The capacitor has a charging process and a discharging process. In a DC circuit, a capacitor is charged and stored, and a certain DC voltage can be measured. When fully charged, the capacitor will block the DC current. When the capacitor is discharged, a current will appear again until the discharge is complete, and then the current will stop until the next charging process begins. Direct current does not change polarity, therefore, the charging or discharging process must be started by switching the circuit.

Figure 1 shows a basic switching circuit that can start the charging and discharging process. The working steps are as follows:

1) S1 and S2 are disconnected, and the voltage on C is 0V.

2) S1 is closed.

3) C starts to charge, and the current flows out from the negative terminal of E, through R1 and S1 to the positive terminal of E. C charges to the voltage of E, and then the current ceases.

4) S1 is open and S2 is closed.

5) C begins to discharge, and the current flows from the negative terminal of C and returns to the positive terminal of C through R1. When the voltage on C is zero, the current ceases.

In fact, the current does not really pass through the capacitor, because the dielectric between the capacitor plates is an insulator. But in the external circuit, there is indeed current flowing back and forth, and it looks like there is current flowing through the capacitor. During charging, electrons leave the capacitor plate connected to the positive electrode of the battery, and enter the plate connected to the negative electrode of the battery through an external circuit.

The capacitor does not block the alternating current and allows the alternating current to flow back and forth, because the alternating current is constantly changing its polarity, which is equivalent to continuously performing the circuit switching process shown in Figure 1. Figure 2 shows the process of AC charging and discharging the capacitor. The sine wave changes its polarity every half cycle. In the positive half cycle, the capacitor is first charged to the external voltage, and then discharged when the external voltage drops to zero. In the negative half cycle, the capacitor is first negatively charged to the external voltage, and then discharged when the external voltage rises to zero. As mentioned earlier, no current flows through the capacitor, but there is indeed current flowing back through the external circuit connected to the plates. (The capacitor symbol in Figure 1 and Figure 2 represents a non-polarized capacitor, which can be used in DC or AC circuits.)

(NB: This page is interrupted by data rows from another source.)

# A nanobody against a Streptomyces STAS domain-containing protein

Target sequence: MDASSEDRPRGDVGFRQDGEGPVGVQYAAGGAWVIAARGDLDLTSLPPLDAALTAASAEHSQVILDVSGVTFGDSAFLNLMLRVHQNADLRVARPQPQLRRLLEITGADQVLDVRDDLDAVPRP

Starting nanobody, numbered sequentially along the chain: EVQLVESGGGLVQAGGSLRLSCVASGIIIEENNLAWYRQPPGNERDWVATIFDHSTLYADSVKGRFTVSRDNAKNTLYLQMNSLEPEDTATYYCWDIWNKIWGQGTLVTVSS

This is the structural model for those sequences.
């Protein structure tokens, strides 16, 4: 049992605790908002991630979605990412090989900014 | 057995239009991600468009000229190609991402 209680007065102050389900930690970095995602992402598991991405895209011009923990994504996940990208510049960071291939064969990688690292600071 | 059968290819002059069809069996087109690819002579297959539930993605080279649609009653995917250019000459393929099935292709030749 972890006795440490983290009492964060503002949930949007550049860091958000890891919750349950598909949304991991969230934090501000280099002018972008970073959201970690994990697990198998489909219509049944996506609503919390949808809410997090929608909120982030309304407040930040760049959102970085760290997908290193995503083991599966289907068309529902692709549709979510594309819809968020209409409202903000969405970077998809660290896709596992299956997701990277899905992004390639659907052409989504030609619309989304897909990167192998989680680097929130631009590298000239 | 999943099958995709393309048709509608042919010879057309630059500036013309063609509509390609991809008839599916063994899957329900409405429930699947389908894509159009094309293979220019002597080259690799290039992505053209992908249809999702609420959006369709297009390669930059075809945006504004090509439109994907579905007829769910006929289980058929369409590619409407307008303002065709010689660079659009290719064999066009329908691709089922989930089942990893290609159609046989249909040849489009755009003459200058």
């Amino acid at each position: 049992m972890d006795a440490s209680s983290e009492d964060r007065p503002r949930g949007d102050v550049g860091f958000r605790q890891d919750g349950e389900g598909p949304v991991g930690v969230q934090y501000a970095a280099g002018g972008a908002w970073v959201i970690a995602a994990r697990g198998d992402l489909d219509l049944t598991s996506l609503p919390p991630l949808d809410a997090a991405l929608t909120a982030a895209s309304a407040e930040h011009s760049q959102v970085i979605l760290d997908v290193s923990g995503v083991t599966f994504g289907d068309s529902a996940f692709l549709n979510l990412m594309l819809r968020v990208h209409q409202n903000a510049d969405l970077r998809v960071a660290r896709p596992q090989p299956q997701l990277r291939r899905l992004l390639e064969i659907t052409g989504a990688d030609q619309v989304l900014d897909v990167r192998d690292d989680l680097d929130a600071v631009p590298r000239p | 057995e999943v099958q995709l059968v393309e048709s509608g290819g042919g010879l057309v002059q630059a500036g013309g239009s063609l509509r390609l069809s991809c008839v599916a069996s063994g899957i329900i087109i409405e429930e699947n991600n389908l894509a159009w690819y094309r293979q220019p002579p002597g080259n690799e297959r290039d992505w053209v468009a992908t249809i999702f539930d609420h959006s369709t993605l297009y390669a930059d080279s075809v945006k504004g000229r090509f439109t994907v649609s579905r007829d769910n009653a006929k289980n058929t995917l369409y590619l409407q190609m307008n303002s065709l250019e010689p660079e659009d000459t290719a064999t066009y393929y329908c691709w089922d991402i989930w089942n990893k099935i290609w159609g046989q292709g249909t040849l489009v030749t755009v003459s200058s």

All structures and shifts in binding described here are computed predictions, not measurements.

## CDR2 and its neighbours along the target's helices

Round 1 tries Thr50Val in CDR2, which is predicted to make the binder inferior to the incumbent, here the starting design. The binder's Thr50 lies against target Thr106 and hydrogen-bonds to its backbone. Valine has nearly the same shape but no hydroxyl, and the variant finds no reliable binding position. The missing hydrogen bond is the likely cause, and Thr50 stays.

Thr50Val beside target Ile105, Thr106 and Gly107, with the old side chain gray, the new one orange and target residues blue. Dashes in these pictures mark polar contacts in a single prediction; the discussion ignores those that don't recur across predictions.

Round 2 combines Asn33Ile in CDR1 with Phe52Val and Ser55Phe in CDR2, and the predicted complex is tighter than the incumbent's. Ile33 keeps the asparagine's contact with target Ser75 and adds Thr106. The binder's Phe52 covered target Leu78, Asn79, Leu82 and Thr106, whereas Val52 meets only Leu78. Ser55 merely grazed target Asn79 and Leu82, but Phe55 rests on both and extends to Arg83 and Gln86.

For a capacitor being charged, the current increases faster than the voltage increase, because a discharged capacitor is similar to a short circuit. The current passing through the short-circuit point is very large, and it takes a certain amount of time for electrons to move from one plate to another. The voltage of the capacitor will increase with the charging process.

In Figure 1, the current in the circuit will increase to the maximum immediately after the switch S1 is closed. In a low-resistance circuit, when the voltage across the capacitor just starts to rise, the current has reached its peak value, so the current and voltage are not synchronized. Figure 3 shows the phase shift between voltage and resistance. In a purely capacitive circuit, the current leads the voltage by 90°. When a resistor is added to the circuit, the phase shift between the power supply voltage and current will decrease.

In Figure 3, the charging and discharging curves are sine wave shapes. When the external voltage E just starts to rise in the positive direction, the current I has reached the positive peak value. When the external voltage reaches its peak value, the voltage across the capacitor also reaches its peak value, and the current drops to zero. When the external voltage begins to drop, the capacitor begins to discharge, and the current in the circuit begins to flow in the reverse direction. When the external voltage drops to zero, the capacitor voltage is zero and the current reaches a negative peak. When the external voltage crosses below the zero axis, the capacitor begins to charge in the reverse direction. When the external voltage reaches a negative peak, the current drops to zero. When the external voltage rises toward the zero axis, the current begins to flow in the positive direction and rises toward the positive peak value. When the capacitor voltage reaches the zero axis, the current reaches the positive peak value. Please note that the current always leads the applied voltage in phase.